I breathe out a sigh of relief. Good. I can deal with Mr. Ignores the Obvious knowing about it. Giles can be badass when he needs to be, but most of the time? The guy's a total wuss. He's not gonna grill me on what happened if I don't want to talk about it.

"Cool. You know, for an old guy, you're not so bad after all." I grin over at him and he manages a grin back. The moment lasts about five seconds before I start feeling a Hallmark Card moment coming on and put a stop to it before we end up hugging or something. "Now beat it," I demand playfully. "Unless you want to offer a hand."

I hold up one of the bras and the tank top I flung on the bed earlier. Giles turns a wicked shade of red and begins a quick retreat backwards. I don't get it; we've already had a couple of flings. He should be used to seeing me naked by now. Guess he's only into me when there are desks and rulers involved. Must fulfill his teacher punishes the naughty student fantasy or whatever it is that gets him going in the classroom. Man, he's even kinkier than I thought!

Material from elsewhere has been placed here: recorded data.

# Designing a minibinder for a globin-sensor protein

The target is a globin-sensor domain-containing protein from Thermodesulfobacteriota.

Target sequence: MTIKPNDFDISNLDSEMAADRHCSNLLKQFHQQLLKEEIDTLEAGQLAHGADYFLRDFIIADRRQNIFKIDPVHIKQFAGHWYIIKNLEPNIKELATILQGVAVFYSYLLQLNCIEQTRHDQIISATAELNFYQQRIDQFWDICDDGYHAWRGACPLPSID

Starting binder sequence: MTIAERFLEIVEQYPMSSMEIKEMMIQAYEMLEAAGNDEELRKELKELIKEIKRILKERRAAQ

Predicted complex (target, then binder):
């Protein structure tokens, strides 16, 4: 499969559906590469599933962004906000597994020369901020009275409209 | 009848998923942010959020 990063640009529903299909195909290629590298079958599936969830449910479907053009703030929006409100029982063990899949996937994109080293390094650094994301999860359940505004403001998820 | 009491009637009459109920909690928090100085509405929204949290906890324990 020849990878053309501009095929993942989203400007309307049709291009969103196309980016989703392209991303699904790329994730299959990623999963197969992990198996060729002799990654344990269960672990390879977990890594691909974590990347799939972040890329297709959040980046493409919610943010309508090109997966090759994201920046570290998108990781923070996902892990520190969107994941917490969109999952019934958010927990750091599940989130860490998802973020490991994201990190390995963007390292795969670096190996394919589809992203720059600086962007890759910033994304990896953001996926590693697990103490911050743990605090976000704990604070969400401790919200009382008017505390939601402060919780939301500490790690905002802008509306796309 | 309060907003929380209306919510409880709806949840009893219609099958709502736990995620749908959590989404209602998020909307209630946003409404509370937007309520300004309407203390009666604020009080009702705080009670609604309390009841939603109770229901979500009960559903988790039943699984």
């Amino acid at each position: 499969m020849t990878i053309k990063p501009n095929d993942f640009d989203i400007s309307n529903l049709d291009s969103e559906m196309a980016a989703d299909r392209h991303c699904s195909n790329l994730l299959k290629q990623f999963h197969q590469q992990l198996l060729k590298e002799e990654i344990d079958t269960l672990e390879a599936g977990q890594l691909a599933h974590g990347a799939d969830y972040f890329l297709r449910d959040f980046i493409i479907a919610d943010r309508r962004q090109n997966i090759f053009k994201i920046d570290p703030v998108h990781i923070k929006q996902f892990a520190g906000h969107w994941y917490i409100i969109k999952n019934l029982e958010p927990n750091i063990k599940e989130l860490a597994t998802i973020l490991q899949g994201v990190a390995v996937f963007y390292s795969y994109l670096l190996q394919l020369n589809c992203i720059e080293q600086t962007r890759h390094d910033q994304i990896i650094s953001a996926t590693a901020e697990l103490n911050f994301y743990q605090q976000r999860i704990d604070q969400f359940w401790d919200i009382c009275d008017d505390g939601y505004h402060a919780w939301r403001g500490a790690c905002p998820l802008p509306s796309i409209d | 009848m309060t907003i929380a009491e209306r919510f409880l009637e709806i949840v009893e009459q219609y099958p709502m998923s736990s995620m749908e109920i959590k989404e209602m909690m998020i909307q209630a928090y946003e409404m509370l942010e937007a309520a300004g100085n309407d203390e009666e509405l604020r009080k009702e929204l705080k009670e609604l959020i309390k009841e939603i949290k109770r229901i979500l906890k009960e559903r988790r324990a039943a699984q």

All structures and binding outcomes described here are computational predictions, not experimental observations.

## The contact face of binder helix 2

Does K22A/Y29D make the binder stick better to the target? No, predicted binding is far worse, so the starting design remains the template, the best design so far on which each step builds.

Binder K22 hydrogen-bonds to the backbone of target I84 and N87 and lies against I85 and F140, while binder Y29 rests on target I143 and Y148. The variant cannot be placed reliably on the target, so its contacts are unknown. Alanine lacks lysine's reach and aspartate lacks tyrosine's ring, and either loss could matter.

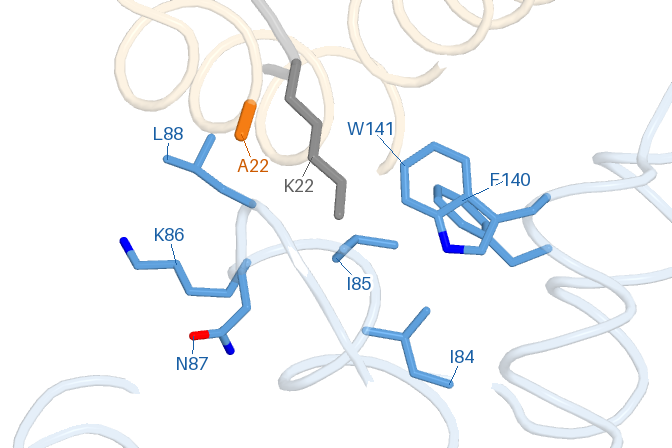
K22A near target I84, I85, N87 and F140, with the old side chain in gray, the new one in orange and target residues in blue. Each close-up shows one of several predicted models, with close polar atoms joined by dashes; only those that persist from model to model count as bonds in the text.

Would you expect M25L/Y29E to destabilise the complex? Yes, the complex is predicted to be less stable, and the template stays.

"I had better get going and allow you to get your rest. I have a few things I must discuss with Wesley before tomorrow's meeting."

With that, he shuts the door behind him. Funny, he practically broke down my door getting inside and now he can't wait to get out. I'm still beat from everything that happened and my bed is looking pretty sweet right about now. I'll deal with cleaning up and unpacking tomorrow; all I want to do now is cruise around dreamland for a while. I lose the jeans but keep the T-shirt finding it comfortable enough to sleep in. The mug of tea goes untouched as I huddle under my own set of blankets and drift off the second my head meets my pillow.